Il y a encore 50 ans, les animaux quittaient la dehesa lors de la saison estivale pour s’en aller pâturer dans la montagne, ce qu’on appelle la transhumance. De nos jours, cette pratique tend à disparaître. Les animaux restent toute l’année dans la dehesa, ce qui laisse donc moins d’opportunités aux glands de redonner un chêne. Il faudrait établir une rotation pour laisser le temps aux pousses de chênes de devenir assez robustes pour supporter la pression des animaux. De manière artificielle, il est toujours possible de replanter et de protéger de jeunes arbres, mais le coût est bien supérieur à celui d’une régénération naturelle. Aujourd’hui l’Etat finance les replantations, mais n’aide pas une diminution de la densité animale qui permettrait une repousse naturelle.
Jeunes pousses de chênes protégées par des broussailles
Les animaux de la dehesa
Les productions animales de la dehesa peuvent être à forte valeur ajoutée. On y trouve des élevages du
« toro bravo », taureau des arènes de corrida, les « vacas negras ibericas », vaches locales, et les porcs noirs ibériques, dont le kilo de viande peut se négocier jusqu’à
100€. Le plus souvent, les races locales sont croisées avec des races à viande comme le charolais afin d’augmenter la production tout en conservant une bonne rusticité essentielle à
l’adaptation aux conditions d’élevage. Nourris en partie par la végétation naturelle en herbacées et les glands tombés au sol, les animaux grandissent plus lentement et développent une viande à
la saveur particulière.
Vaches et cochons pâturent au milieu des arbres
Les moutons, chèvres et chevaux trouvent aussi leur place dans la dehesa. Chaque exploitation possède des retenues d’eau pour l’abreuvement du bétail. La ration alimentaire est généralement complétée par du concentré et de la paille. Parfois, une partie de l'exploitation est cultivée en céréales, qui sont également pâturés par les animaux, en complément.
La dehesa est aussi le refuge d’espèces protégées ou en voie de disparition, comme la cigogne noire.

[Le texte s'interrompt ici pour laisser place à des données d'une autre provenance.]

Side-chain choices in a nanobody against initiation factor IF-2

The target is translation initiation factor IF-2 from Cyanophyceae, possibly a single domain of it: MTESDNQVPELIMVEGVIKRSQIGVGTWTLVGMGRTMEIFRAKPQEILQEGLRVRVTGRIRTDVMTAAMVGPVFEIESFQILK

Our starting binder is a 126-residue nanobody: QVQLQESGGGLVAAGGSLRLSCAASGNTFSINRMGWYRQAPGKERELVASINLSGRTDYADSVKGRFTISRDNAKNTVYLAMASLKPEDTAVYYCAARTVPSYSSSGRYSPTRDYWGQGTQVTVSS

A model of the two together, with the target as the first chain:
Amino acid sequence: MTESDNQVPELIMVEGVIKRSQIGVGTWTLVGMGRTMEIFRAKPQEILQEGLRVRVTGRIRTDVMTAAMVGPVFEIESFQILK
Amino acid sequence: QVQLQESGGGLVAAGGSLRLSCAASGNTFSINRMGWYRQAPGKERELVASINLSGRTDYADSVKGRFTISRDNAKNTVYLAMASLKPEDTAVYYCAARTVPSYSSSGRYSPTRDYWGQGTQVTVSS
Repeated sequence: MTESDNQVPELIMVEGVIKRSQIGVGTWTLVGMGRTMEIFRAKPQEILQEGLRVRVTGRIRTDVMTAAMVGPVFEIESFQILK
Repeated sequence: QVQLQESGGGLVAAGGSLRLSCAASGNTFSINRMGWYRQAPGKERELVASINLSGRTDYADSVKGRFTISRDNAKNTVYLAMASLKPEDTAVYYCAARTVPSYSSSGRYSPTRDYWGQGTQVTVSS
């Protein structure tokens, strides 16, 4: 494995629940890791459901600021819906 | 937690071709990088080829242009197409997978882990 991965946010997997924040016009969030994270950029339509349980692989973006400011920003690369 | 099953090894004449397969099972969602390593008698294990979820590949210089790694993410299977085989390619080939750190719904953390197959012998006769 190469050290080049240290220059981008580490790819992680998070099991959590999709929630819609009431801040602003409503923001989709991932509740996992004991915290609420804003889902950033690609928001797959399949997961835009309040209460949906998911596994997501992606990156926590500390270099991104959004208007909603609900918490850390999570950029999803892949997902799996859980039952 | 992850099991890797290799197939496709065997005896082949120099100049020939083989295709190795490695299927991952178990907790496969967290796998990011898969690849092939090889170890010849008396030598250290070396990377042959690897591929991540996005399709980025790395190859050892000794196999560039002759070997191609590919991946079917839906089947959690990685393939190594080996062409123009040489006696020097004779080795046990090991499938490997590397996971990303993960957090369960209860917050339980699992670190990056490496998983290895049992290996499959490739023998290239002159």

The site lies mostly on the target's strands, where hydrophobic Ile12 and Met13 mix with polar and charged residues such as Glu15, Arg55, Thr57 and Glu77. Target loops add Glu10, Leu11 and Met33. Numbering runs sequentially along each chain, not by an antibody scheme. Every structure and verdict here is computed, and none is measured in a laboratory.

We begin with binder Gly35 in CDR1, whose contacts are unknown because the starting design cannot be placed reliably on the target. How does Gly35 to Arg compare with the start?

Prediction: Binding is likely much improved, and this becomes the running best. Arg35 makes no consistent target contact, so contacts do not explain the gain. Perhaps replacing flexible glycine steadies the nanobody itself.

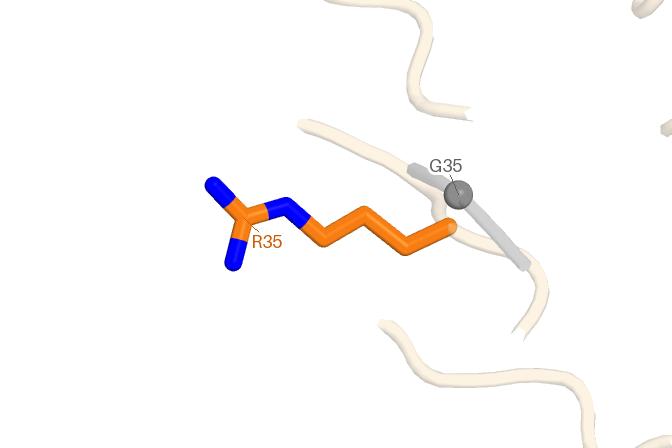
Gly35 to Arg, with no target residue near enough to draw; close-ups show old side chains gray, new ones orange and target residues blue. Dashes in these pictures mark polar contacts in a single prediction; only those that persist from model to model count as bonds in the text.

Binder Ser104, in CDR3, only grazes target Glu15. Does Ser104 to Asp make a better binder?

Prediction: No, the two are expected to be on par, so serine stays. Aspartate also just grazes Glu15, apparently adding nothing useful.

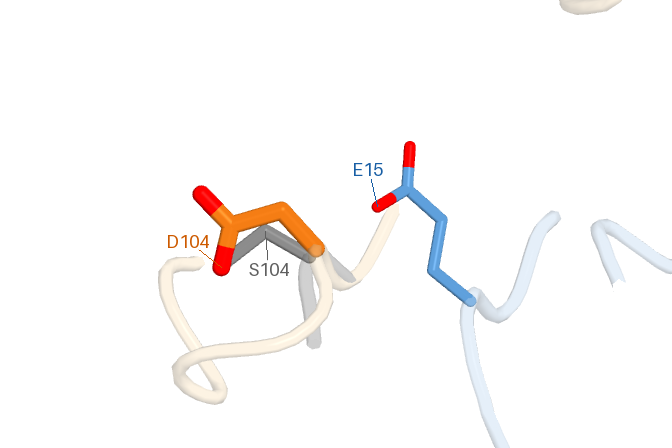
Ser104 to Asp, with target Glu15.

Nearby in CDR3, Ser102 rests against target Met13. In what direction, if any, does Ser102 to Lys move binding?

La gestion du bois de chêne
La croissance de ces arbres étant lente, les tailles du houppier sont très espacées, en moyenne tous
les 10 ans. Traditionnellement, les tailles étaient réalisées à la main, à raison de quelques arbres par semaine. Les branches
vertes pouvaient être données à manger aux animaux, ou servaient de bois de chauffage pour l’exploitant. Aujourd’hui, les arbres sont taillés mécaniquement à la tronçonneuse. La taille
est plus rapide, mais la chaleur
dégagée abîme les cellules du bois qui perdent leur capacité de cicatrisation. L’autre inconvénient est la quantité de branches produites, en général trop importante pour la consommation
animale ou le chauffage individuel. Alors, que faire de ces tas de branches ? Certains produisent du charbon, à moindre valeur calorifique mais plus transportable. D’autres laissent les
tas en place, pour servir de berceau à de futurs chênes, ainsi à l’abri du bétail (mais pas des mulots !).